This year's release of Europa Report and Gravity got me on a marathon of outer-space films. So here's my pick-list. If you're surprised there are only eight, it's because I have a focus. The web is flooded with "best space movies", but most are superficial, including highly futuristic blockbusters (like Star Wars), and even superior indie flicks (like Solaris) in which the outer-space settings are incidental to the plot. My picks involve crews of astronauts on an outbound missions (typically investigative or rescue) and catastrophic hazards inside the ship or EVA. These are the films that make you really feel like you're in outer space and sharing the zero-g environments of the characters.

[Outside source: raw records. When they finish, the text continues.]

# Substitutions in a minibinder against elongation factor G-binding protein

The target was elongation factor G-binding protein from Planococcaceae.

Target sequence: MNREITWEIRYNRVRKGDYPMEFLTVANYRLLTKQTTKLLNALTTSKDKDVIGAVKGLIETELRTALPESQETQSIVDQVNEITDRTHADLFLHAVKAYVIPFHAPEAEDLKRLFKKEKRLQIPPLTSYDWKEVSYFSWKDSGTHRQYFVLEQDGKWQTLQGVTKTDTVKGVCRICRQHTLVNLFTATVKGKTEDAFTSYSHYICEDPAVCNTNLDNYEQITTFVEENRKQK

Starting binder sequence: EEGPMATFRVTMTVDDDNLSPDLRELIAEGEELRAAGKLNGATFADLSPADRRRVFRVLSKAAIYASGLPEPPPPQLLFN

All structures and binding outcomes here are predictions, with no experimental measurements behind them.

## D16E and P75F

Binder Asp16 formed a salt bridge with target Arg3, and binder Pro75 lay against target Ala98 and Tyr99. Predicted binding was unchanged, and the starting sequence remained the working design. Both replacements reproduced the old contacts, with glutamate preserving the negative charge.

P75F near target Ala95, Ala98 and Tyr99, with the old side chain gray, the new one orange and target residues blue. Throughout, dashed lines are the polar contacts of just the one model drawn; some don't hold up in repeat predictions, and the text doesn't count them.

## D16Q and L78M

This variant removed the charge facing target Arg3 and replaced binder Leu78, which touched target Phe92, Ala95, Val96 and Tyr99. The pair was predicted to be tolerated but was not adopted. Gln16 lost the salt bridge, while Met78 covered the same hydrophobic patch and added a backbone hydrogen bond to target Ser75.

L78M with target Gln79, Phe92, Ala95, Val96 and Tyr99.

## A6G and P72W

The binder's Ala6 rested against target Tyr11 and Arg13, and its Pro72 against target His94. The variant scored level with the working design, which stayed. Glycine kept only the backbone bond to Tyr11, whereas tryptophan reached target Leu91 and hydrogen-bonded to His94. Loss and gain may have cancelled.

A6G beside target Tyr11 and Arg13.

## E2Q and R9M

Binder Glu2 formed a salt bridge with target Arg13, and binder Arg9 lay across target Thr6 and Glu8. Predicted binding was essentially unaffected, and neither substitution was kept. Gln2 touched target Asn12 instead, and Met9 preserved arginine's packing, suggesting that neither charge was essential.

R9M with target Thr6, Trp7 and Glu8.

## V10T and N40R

1. 2001: A Space Odyssey, Stanley Kubrick, 1968. 5 stars. Any credible outer-space list has to lead with Kubrick's masterpiece. What can be said that hasn't? It doesn't matter that its vision of the year 2001 is obsolete; it's an ecstatically experiential film. You take in the vastness of space through some of the most euphoric imagery ever put on celluloid. Re-watching it with the others on this list was interesting, because it allowed me to get more out of it than the "Kubrick experience". Which means I really got less out of it: for the first time (my fifth viewing in life) I could sideline all the transcendent mysteries and just enjoy the ride -- the patiently plotted mission to the ice moon Europa.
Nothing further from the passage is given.